Of het risico bestaat dat er door percolerend vocht onder de ril puntvervuiling van de bodem of uitspoeling van nutriënten optreedt? Willekens: “Dat valt veel beter mee dan eerst gedacht of gevreesd. Bij stalmestopslag op de kopakker wàs al aangetoond dat de hoeveelheid stikstof die uit de hoop in de toplaag van de bodem terechtkomt zeer beperkt is en dat bij opmengen van de mest met beheerresten dat risico nog verkleint. Bij compostbereiding met zuiver plantaardig materiaal en een voldoende aandeel houtig materiaal mag je hetzelfde verwachten.”
Is de landbouwsector (al) mee?
“Onze resultaten, ook die over een significante meeropbrengst van het gewas, zijn aan het doorsijpelen in de sector. Wij zien de mindset veranderen”, zegt Joris Relaes. “In MAP6 werd de definitie van boerderijcompostering verbreed om de lokale verwerking van reststromen, inclusief deze vanuit natuurgebieden, te faciliteren. Meer en meer mogen en kunnen we ondersteunend optreden voor lokale initiatieven her en der in Vlaanderen. Dat zijn alvast stappen vooruit in de richting van meer circulair handelen”

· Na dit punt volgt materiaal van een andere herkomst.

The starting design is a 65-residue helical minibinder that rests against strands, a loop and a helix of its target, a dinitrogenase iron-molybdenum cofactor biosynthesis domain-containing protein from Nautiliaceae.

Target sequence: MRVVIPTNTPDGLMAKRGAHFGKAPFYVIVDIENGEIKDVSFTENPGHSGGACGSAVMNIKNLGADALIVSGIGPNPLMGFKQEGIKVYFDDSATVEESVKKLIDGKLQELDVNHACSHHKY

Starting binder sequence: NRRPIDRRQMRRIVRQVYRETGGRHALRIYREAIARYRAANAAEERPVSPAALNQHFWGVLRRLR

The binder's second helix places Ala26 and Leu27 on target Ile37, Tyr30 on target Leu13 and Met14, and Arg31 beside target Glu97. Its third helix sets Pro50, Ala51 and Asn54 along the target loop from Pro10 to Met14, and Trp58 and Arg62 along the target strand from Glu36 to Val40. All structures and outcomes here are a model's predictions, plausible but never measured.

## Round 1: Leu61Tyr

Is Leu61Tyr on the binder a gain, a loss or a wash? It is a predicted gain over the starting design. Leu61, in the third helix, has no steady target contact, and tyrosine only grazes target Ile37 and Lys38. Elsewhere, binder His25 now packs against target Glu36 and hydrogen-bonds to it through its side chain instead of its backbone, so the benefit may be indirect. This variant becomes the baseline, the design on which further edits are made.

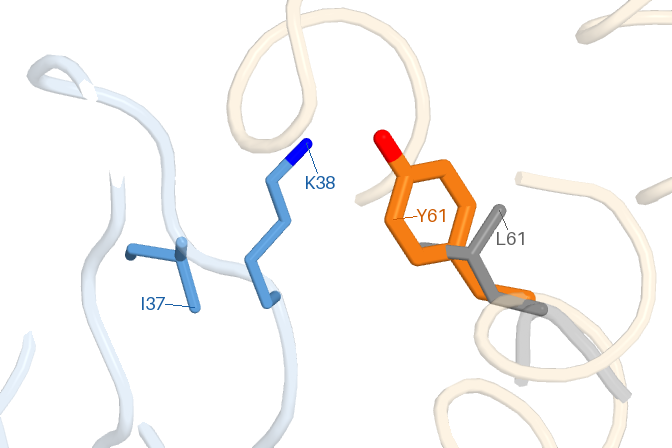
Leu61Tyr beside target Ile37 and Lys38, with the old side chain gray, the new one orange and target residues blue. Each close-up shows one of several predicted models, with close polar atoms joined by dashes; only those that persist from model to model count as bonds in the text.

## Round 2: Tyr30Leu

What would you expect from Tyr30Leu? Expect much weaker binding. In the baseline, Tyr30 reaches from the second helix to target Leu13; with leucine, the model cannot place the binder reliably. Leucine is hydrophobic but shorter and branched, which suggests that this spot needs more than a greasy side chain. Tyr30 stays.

De brede opschaling mag/moet nog volgen. Wie weet zou een systeem van carbon credits (in het kader van een klimaat-landbouwbeleid), zoals ingevoerd in Oostenrijk, een duw in de rug kunnen geven van een verbeterde teelt- en bemestingspraktijk, met kennis van zaken over welke gronden en teeltsystemen welk composttype aan welke dosering behoeven.
Contact
Koen Willekens, ILVO compostexpert: koen.willekens@ilvo.vlaanderen.be, 0485 17 93 91
Greet Riebbels, ILVO communicatie: greet.riebbels@ilvo.vlaanderen.be, 0486 26 00 14
ILVO opende de vernieuwde composteringssite op 10 oktober 2019 in het bijzijn van de pers. Nadien werd een 100-tal beleidsmakers, onderzoekers, landbouwers en compost- en digestaatproducenten ontvangen voor een infonamiddag over het potentieel van compost en digestaat als meststof en bodemverbeterend middel. Die infonamiddag werd georganiseerd door ILVO samen met UGent, PCG, Vlaco en de Provincie Oost-Vlaanderen (Steunpunt Erosie). Onderzoekers van ILVO, UGent en PCG gaven toelichting bij 3 meerjarige veldproeven.